Bitcoin may be feeling the effect of other global markets sliding this week.
“Markets around the world are fragile, and panic and sentiment are playing a disproportionate role right now,” Tom Lee, co-founder of Fundstrat Global Advisors, told CNBC Tuesday. “Does this mean bitcoin is broken? No. The use case is still there, but in the short term, panics are panics,”
A drop below $6,000 earlier and other key technical levels this week triggered “stop losses” for some traders and likely exacerbated the selling. Those technicals “deteriorated” as bitcoin support levels were broken and the cryptocurrency continued to hit lower lows, Lee said.
He also pointed to Securities and Exchange Commission enforcement against multiple cryptocurrency projects last week for the precipitous drop. The SEC announced its first civil penalties against cryptocurrency founders on Friday as part of a wide regulatory and legal crackdown on abuses and outright fraud in the industry.
Reports of possible cryptocurrency market manipulation also piled onto the negative sentiment. The U.S. Justice Department is looking into whether traders used another cryptocurrency called tether to bid up bitcoin prices during its rally last year, Bloomberg News reported Tuesday, citing three people familiar with the matter.
Lee, former chief equity strategist at J.P. Morgan, and others others pointed to a “fork” in the cryptocurrency bitcoin cash. That digital currency split into two versions last week — “Bitcoin ABC” and “Bitcoin SV” — and diverted what’s known as “hash power,” which analysts say affected the broader crypto markets.

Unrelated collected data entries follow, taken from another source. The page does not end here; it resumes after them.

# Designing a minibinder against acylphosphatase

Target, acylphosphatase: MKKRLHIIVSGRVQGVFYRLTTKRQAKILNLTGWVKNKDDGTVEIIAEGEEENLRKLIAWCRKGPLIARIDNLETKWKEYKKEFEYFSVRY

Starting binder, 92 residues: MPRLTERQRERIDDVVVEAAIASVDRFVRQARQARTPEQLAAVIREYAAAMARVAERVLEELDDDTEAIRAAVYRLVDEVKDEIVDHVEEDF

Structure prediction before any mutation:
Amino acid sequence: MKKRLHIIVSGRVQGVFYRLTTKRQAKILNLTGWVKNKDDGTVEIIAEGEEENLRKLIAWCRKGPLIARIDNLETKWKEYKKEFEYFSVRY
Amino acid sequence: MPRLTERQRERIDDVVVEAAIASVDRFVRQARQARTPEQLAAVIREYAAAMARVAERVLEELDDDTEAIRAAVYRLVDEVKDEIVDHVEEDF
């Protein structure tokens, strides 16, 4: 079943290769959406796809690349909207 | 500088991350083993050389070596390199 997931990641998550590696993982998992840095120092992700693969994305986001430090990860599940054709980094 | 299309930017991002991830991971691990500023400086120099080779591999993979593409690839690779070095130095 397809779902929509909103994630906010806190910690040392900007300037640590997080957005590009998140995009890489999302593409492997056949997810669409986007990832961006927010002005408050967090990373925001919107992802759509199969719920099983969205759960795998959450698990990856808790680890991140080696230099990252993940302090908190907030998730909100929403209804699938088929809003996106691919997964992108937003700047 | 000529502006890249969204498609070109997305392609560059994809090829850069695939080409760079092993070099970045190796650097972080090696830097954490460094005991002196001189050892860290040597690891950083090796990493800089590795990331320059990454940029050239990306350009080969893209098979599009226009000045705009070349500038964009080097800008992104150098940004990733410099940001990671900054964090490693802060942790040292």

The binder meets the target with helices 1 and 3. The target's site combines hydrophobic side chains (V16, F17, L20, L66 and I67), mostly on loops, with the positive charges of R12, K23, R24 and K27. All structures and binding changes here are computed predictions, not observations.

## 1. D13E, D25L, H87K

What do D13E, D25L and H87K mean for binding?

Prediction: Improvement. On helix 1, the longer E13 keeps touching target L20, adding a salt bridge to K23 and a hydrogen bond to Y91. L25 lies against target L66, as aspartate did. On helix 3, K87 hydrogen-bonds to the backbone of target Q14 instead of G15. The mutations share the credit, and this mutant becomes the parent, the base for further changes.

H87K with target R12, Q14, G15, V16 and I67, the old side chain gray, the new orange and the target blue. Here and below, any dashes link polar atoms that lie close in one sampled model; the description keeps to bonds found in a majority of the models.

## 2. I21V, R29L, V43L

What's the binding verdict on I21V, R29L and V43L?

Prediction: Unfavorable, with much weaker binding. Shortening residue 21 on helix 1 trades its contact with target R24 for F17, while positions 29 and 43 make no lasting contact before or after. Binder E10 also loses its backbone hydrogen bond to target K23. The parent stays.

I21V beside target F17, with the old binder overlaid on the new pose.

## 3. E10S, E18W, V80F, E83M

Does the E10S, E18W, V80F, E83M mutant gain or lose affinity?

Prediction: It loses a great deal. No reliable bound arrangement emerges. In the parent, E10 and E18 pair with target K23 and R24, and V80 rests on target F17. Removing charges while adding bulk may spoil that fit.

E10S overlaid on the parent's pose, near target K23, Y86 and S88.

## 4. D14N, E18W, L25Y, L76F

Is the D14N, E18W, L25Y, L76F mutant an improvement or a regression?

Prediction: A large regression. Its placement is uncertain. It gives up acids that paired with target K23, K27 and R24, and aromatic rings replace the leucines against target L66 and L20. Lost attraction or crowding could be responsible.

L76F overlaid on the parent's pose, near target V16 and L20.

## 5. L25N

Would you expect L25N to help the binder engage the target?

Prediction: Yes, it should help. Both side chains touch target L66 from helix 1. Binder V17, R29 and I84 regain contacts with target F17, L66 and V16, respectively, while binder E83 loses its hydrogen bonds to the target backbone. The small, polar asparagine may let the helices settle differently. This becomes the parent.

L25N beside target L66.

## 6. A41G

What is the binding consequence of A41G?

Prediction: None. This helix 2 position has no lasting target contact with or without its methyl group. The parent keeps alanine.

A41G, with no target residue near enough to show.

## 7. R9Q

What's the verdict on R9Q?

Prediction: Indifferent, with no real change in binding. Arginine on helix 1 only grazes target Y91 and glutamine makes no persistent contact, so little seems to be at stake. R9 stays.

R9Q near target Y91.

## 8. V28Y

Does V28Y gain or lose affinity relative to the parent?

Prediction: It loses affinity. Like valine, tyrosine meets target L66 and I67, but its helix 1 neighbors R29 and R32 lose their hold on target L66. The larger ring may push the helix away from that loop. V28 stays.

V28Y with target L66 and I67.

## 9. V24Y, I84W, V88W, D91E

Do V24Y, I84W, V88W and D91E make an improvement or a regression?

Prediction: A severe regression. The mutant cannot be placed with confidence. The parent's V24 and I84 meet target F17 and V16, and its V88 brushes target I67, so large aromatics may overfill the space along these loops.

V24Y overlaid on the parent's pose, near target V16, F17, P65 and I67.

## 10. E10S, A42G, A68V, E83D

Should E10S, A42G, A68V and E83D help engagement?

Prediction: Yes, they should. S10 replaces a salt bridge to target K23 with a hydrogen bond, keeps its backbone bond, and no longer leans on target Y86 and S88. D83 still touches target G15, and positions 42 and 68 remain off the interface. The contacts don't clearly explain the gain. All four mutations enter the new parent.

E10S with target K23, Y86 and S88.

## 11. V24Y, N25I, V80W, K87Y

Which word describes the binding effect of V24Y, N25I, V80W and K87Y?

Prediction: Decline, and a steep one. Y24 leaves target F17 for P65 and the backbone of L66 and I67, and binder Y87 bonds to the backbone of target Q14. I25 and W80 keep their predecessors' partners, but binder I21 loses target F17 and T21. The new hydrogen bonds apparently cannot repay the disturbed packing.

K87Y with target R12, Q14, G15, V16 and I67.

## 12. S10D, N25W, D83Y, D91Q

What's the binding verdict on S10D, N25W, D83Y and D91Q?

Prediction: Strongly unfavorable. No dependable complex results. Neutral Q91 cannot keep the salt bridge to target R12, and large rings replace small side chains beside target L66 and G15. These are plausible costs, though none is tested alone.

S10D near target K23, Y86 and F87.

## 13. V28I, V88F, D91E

“The ‘Hash War’ between Bitcoin Cash ABC [and] SV continues to impact the market,” said Brian Kelly, CEO of founder of BKCM. “Both sides appear to be selling bitcoin to fund mining operations to win the battle.”
The drop also comes on the heels of a warning from European Central Bank Executive Board member Benoit Coeure at the Bank for International Settlements in Basel. According to Bloomberg News, Coueure called it “the evil spawn of the financial crisis,” and said he agrees with BIS head Agustin Carstens, who in June called cryptocurrencies “in a nutshell, a bubble, a Ponzi scheme and an environmental disaster.”
Clarification: This story was revised to clarify the summary lines that bitcoin has fallen to its lowest level since September 2017.